那身影穿着一身灰白色的长袍,这位法空长老已经在这里站了一整天。
从早上那帮信徒在陆家千米外闹事开始,他就顺利潜入到陆家,然后躲在这棵树的上面。
“换班了,辛苦你们了!”
不远处的走道上,十几个实弹的男人正在交接。
由于陆景耀这段时间住在西院,防卫比平时多了一倍。
可人再多也有盲区,法空长老找到了那个破绽,他隐藏在树木草丛的阴影里,眯着眼打量远处那些走动的身影。
这时,三个换好班的男人正朝这边走来,他们说说笑笑,脚步散漫,枪斜挎在肩上,谁也没往树丛这边看一眼。
更远处还能看到不少巡逻的暗哨,眼睛一刻不停地扫视着四周。
见到这一幕后,法空长老低声喃喃:“这里居然有这么严密的保护……难道有什么重要的人物?”

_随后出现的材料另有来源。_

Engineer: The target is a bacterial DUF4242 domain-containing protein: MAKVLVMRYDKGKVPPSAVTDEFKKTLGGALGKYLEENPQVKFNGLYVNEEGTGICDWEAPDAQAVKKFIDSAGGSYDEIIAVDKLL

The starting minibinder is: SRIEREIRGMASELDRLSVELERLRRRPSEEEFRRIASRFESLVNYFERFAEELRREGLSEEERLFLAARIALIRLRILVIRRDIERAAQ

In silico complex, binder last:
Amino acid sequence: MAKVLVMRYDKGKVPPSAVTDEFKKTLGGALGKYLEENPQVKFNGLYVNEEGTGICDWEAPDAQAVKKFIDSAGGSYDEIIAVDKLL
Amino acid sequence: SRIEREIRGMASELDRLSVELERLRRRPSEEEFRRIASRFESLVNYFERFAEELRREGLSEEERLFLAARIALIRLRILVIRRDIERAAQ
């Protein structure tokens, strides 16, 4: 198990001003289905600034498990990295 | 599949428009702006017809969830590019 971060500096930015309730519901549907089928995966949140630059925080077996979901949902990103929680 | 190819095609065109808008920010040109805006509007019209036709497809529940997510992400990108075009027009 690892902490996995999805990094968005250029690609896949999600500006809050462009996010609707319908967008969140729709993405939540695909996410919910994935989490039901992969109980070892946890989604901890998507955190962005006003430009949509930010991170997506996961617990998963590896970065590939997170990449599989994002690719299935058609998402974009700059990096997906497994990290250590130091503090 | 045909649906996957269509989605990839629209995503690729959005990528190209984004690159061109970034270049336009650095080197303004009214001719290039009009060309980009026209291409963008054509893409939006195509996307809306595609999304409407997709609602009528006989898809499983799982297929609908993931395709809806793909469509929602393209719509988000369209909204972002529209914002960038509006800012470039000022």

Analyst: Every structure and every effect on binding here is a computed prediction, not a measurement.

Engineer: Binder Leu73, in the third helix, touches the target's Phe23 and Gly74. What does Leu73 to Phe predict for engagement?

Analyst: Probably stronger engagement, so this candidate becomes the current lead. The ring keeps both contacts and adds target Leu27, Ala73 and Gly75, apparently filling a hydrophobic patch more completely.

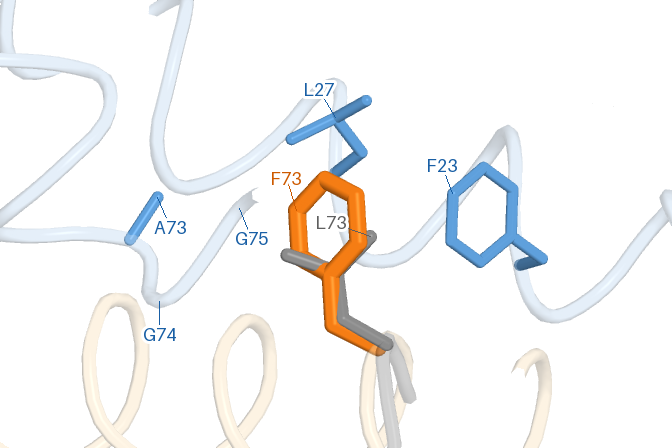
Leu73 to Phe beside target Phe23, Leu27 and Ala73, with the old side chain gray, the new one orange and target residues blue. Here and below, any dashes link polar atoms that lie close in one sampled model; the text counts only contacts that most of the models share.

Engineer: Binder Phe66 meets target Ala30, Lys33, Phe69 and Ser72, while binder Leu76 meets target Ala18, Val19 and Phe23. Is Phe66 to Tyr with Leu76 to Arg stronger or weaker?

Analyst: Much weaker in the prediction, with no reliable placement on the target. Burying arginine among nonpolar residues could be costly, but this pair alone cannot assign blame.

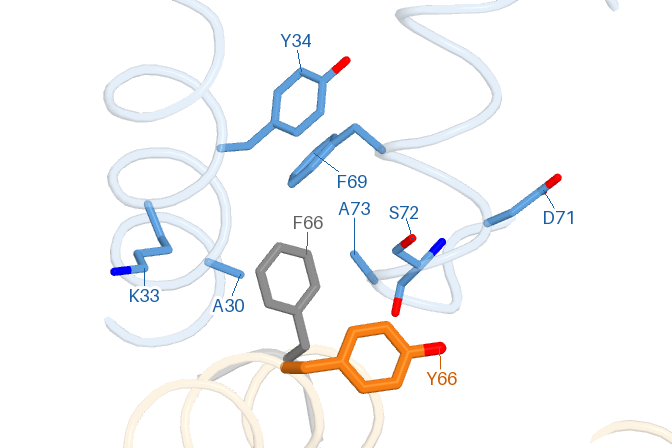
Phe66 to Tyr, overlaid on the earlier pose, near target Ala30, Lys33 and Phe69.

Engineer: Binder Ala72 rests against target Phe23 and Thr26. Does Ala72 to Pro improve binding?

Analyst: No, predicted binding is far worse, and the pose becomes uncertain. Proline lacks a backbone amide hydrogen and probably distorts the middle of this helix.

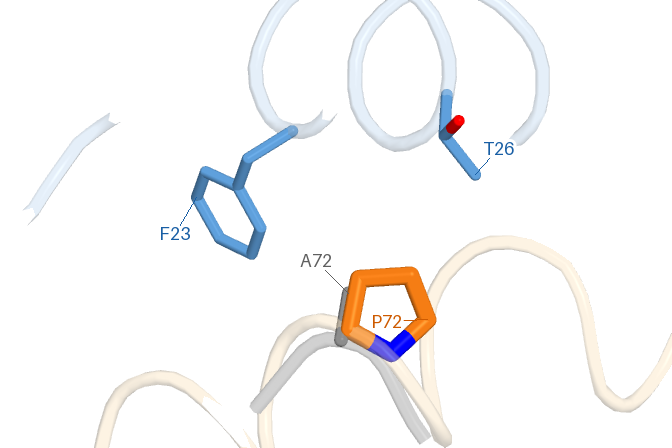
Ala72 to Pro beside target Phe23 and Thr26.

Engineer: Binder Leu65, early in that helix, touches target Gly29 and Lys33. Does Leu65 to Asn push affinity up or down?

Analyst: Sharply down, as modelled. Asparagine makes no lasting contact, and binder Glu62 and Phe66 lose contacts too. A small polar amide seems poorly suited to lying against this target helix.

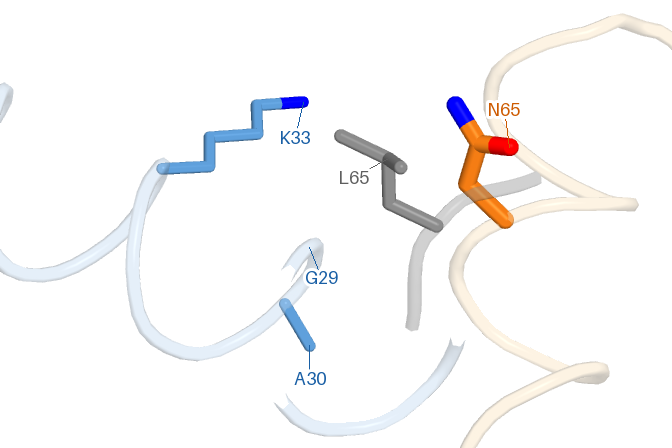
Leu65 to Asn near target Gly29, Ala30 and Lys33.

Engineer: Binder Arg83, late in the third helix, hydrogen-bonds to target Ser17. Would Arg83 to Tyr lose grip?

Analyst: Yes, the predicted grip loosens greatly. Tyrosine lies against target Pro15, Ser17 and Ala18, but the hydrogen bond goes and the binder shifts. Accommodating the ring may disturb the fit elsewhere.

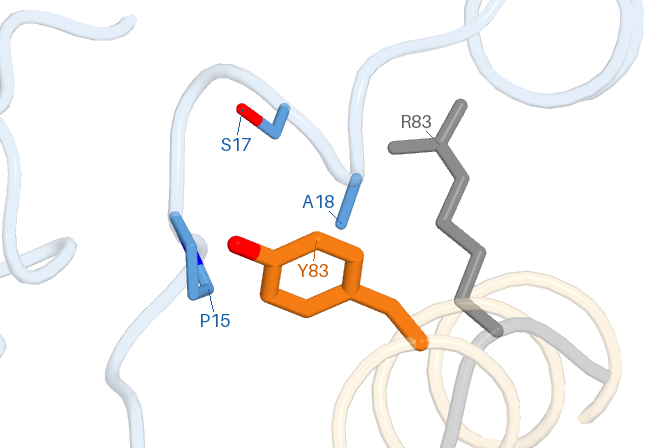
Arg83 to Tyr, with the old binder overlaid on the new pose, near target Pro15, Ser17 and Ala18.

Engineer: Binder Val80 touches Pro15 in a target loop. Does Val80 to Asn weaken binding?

他来这里之前,只知道陆家是陆云的住处,守卫极其森严,要不是早上派了大量的信徒去外面搞事,吸引所有人的注意力,自己也很难潜入进来。
想到这里,法空长老那张枯瘦的脸上皱纹挤在一起,嘴角缓缓勾起一丝笑意:“有趣。”
接着,他缓缓从怀里掏出一根白色莲花蜡烛,上面刻满了细密的符文。
“以我之血,招神。”
十几滴精血从法空长老的指尖滴落在蜡烛上,随即迅速渗入那些符文的纹路里。
然后他迅速取出一张白色符箓,那符箓薄如蝉翼,上面画着一朵花瓣层层叠叠,栩栩如生的白色莲花,
只见法空长老指尖一弹,符箓无火自燃,他把那团火焰凑近蜡烛的灯芯。
火苗亮了,恍惚间一道似莲非莲、似影非影的阴魂裹在朦胧白光中浮现出来。
法空长老抬头看着空中那道阴魂,枯瘦的脸上露出满意的笑容,接着他的手指轻轻一抬,低声道:“去。”
那道阴魂无声无息地飘了出去,朝着前面那三个巡逻的男人飘去。
微风掠过,远处那原本还十分精神的三个巡逻男人,他们忽然间感到一阵阴寒阵风袭来。
同一时间,这三个男人的瞳孔里倒映出一张恐怖狰狞的鬼脸。
就这样,他们的眼神瞬间涣散得像是被抽走了灵魂,这三人机械地迈开脚步,一步一步走到法空长老的面前。
法空长老看着这三具被操控的躯壳残忍一笑,他伸出枯瘦的双手,左右五根手指像铁钉一样贯穿其中两人坚硬的头颅。